‘We Found It in Bubble Wrap’: A 17th-Century Tiepolo Drawing Has Been Rediscovered in the Attic of a Historic U.K. Manor
The forgotten drawing from Weston Hall will be auctioned by Dreweatts in November.
A rare Giovanni Battista Tiepolo work on paper has been rediscovered in the attic of Weston Hall, a historic U.K. home—and could fetch as much as £200,000 ($270,000) at an auction of the Sitwell family’s belongings.
The pen-and-ink drawing, titled A Large Group of Punchinelli, is expected to be one of the highlights of the upcoming sale “Weston Hall and the Sitwells: A Family Legacy” sale at Dreweatts auction house in Donnington Priory, Newbury, about an hour outside London, reports the BBC. The two-day auction will run November 16–17.
“House sales like these are very rare in today’s market,” Joe Robinson, Dreweatts’s head of house sales and private collections, told Artnet News in an email. “The collection has provenances which stretch back 300 years and has never really been bought or sold. All items in the sale came to Weston through inheritance, they have stayed there and have rarely been seen by the public—it is like opening a time capsule for the first time.”
The family had been in talks with Dreweatts for nearly 20 years, so they had a good sense of the value of the various treasures accumulated over the past three centuries—but no one knew about the Tiepolo, which had lain forgotten for decades.
“The drawing was purchased by my great uncle Osbert Sitwell in the great Henry Oppenheimer sale at Christie’s in 1936. No one seemed to know where it was, or even give it a second thought, until one day last year when we were sorting through the many attics of Weston,” Henrietta Sitwell told Artnet News in an email. “We found it wrapped in bubble wrap, leaning against the wall.”
A former art history student, Sitwell instantly recognized the piece’s importance. The drawing depicts a group of Punchinelli, a stock character in Neapolitan puppetry that became popular in the 17th century. (Punchinello later evolved into Britain’s anglicized Punch of Punch and Judy.) Although undated, the drawing is further distinguished by its delicate sense of line and even washes of ink, hallmarks of Tiepolo’s mature style.

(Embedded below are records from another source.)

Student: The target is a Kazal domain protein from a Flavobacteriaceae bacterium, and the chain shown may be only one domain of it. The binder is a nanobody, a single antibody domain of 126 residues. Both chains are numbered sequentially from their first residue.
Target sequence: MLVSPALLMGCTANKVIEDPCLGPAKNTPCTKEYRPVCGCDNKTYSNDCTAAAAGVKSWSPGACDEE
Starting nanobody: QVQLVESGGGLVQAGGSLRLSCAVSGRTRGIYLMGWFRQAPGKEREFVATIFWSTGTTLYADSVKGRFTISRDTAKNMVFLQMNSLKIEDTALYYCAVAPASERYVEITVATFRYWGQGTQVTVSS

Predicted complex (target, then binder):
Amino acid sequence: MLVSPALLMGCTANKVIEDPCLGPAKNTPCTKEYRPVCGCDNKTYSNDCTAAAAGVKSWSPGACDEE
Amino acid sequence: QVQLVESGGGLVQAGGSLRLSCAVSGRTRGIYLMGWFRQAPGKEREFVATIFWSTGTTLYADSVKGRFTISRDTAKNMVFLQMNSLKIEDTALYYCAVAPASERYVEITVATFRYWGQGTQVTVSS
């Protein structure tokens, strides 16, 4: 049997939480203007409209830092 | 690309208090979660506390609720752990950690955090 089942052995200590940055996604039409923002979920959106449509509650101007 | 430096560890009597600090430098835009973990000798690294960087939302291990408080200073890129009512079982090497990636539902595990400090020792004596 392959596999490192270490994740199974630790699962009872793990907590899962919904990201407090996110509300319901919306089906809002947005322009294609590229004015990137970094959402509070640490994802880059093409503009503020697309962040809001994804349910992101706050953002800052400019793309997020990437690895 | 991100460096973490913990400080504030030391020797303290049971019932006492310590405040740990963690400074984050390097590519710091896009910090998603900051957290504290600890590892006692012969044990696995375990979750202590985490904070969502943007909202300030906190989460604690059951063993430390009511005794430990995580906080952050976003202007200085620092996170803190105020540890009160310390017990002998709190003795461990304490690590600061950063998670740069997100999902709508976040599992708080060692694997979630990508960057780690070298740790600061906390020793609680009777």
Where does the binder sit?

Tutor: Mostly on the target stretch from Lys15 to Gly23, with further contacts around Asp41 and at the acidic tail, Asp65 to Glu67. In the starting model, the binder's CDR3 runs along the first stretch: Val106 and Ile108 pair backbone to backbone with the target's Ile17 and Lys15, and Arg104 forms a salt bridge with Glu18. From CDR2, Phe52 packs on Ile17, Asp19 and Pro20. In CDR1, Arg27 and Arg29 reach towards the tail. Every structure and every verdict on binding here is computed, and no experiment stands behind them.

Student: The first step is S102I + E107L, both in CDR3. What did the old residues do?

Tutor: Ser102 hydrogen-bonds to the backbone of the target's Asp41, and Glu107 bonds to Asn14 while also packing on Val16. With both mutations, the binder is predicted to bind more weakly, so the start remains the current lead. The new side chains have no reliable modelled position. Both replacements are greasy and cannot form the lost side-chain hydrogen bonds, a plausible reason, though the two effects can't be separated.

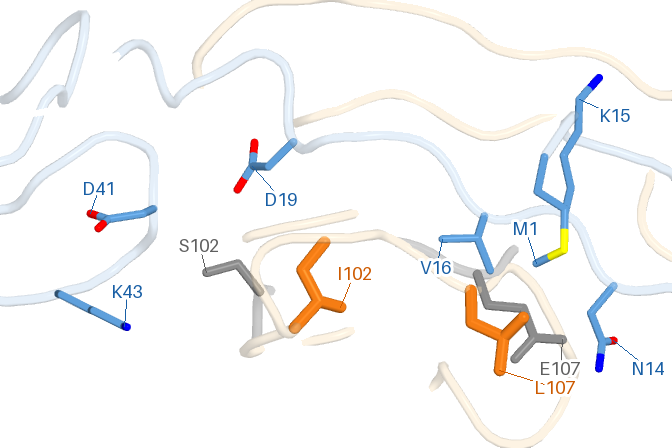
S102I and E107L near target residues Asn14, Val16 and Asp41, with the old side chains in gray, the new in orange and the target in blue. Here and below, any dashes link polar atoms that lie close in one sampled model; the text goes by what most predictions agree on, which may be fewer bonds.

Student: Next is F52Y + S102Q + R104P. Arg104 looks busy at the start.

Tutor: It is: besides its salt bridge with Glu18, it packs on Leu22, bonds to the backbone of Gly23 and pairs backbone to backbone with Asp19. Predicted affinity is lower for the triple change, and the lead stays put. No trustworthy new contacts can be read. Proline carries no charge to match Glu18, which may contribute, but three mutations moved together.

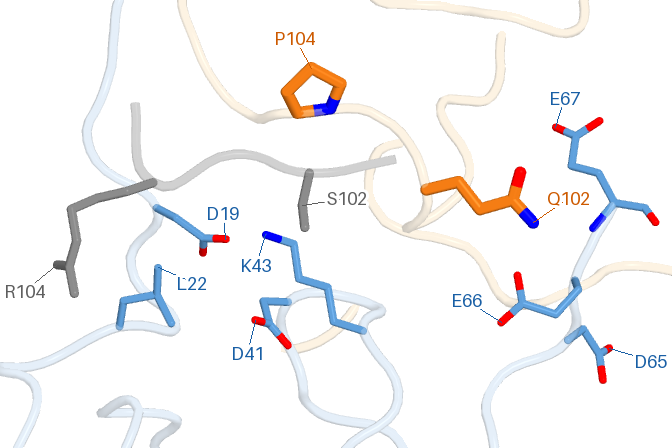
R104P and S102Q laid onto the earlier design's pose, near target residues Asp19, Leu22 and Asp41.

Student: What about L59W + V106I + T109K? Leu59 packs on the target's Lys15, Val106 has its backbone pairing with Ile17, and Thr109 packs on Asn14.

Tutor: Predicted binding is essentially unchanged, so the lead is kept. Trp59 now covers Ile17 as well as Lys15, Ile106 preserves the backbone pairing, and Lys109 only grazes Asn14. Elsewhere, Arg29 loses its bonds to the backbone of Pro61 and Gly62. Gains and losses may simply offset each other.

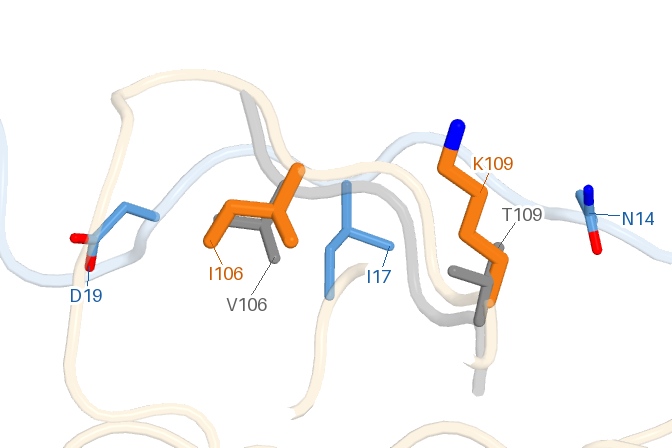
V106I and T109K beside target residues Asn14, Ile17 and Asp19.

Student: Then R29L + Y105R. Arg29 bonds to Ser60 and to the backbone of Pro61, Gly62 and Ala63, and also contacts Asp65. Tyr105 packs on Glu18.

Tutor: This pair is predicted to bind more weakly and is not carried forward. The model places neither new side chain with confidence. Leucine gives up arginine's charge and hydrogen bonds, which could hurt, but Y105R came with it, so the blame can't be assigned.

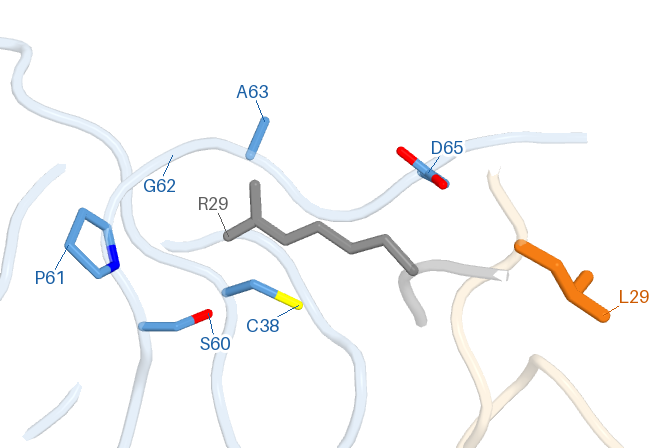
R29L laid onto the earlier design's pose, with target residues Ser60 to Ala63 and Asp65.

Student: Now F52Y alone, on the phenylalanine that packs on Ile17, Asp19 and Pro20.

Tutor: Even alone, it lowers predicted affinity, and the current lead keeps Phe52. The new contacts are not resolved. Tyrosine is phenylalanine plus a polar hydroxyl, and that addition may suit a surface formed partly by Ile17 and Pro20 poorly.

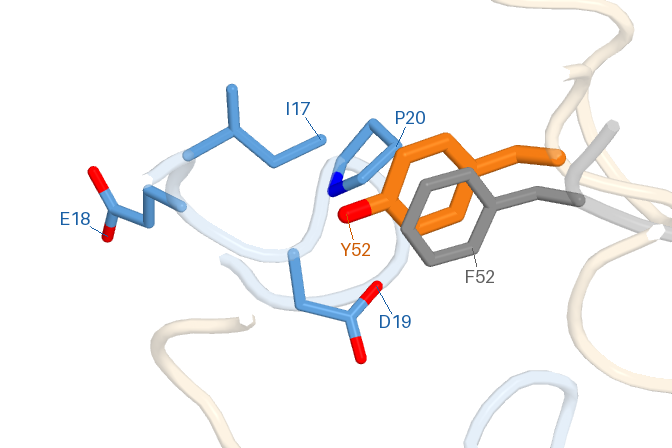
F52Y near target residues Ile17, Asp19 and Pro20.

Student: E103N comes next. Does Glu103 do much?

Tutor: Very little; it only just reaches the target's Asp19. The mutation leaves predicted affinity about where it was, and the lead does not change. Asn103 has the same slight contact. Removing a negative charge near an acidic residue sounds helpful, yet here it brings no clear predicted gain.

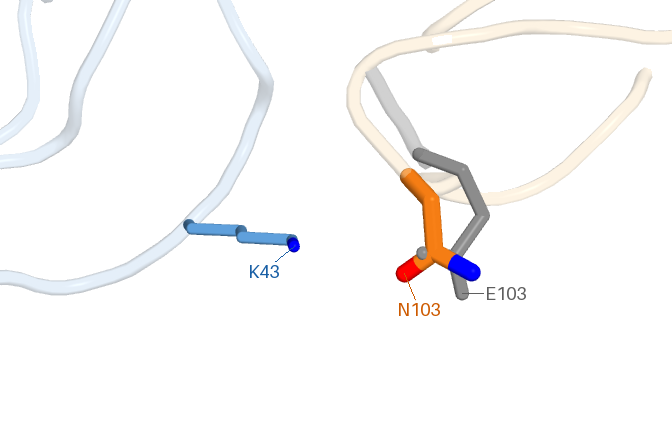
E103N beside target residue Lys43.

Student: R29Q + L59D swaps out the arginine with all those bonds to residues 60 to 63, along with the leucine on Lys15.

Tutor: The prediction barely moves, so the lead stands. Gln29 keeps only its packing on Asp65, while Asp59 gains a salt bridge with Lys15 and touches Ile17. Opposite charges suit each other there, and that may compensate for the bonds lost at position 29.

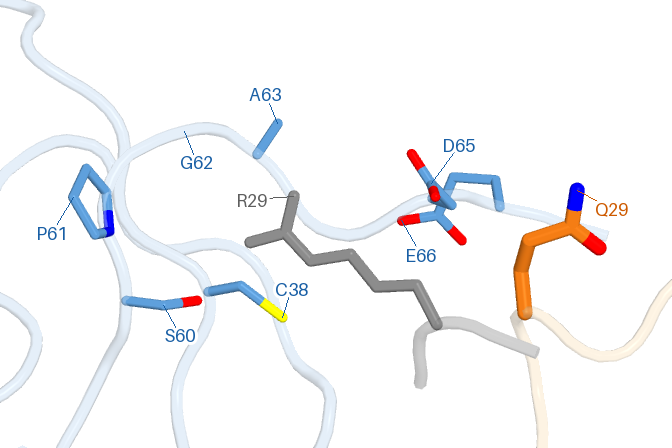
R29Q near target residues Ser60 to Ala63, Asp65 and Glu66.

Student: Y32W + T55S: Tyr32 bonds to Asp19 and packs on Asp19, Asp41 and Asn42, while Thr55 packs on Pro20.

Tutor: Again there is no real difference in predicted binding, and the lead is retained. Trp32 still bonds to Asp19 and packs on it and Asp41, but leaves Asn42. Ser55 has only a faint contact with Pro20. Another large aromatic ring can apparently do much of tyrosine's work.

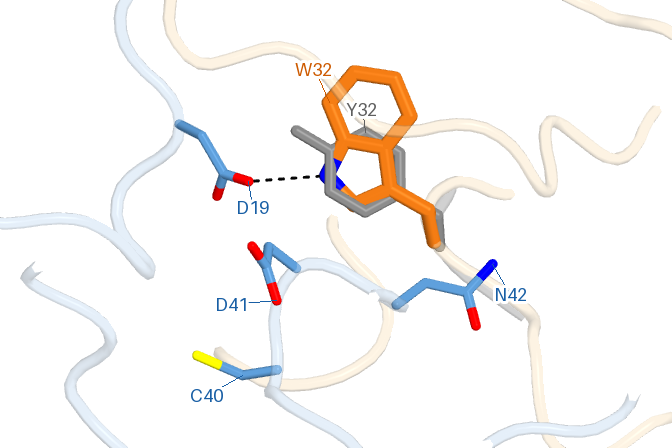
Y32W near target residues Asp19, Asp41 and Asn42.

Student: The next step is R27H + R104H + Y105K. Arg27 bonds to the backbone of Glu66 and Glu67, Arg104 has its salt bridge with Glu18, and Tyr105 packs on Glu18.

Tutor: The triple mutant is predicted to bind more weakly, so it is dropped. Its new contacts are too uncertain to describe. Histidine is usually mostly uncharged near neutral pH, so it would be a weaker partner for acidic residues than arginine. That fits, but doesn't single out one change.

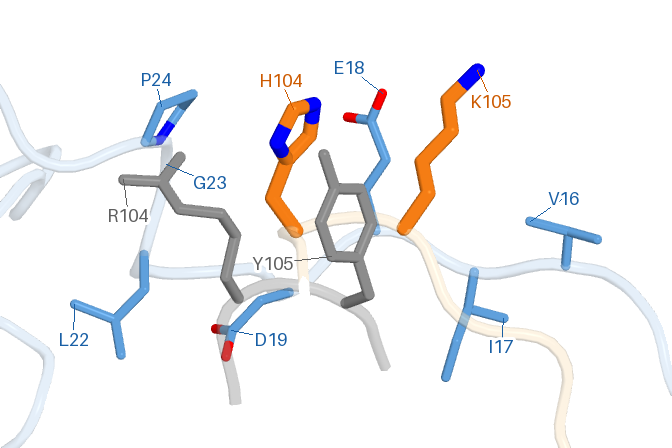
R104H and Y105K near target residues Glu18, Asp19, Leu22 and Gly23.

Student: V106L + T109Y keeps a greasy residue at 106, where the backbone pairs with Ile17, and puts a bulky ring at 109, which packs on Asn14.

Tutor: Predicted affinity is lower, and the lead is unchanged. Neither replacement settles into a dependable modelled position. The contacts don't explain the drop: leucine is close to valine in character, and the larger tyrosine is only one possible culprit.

“Tiepolo is known for decorative schemes in churches and palazzos, but he was fascinated by Punchinello and drew the subject throughout his career,” Brandon Lindberg, the house’s head of British and European pictures, told Artnet News in an email. “This is one of the largest and most elaborate drawings he produced. The most comparable example to come up for sale sold in New York in 2013 for $542,500.”
Although the auction house wasn’t expecting such an important drawing to turn up at Weston Hall, the family—which includes the journalist and “MasterChef” judge William Sitwell and the famed poet Dame Edith Sitwell in its lineage—is known for its collective passions for collecting, writing, and creating.
“Osbert was a visionary collector and exhibited many modern masters, such as Modigliani, in London for the very first time,” Lindberg noted. “Walking through the attics was like uncovering an Egyptian tomb, with wonderful things emerging from layers of dust,” Robinson added.
Other significant works in the auction include portraits by Thomas Lawrence, photographs by Cecil Beaton, 18th-century first editions by authors such as John Milton, and one of as few as 10 surviving copies of the Ottoman Atlas, the first large-folio world atlas printed in the Middle East, from 1803–04.
But even amid the many pieces of art and furniture accumulated on the property over the years, a discovery like the Tiepolo stood out.
“It was thrilling to think that such a captivating and important work of art by such a revered Old Master was just lying there, gathering dust over the years,” Sitwell said.
“Weston Hall and the Sitwells: A Family Legacy” will be on view Dreweatts in Donnington Priory, November 10–15, 2021.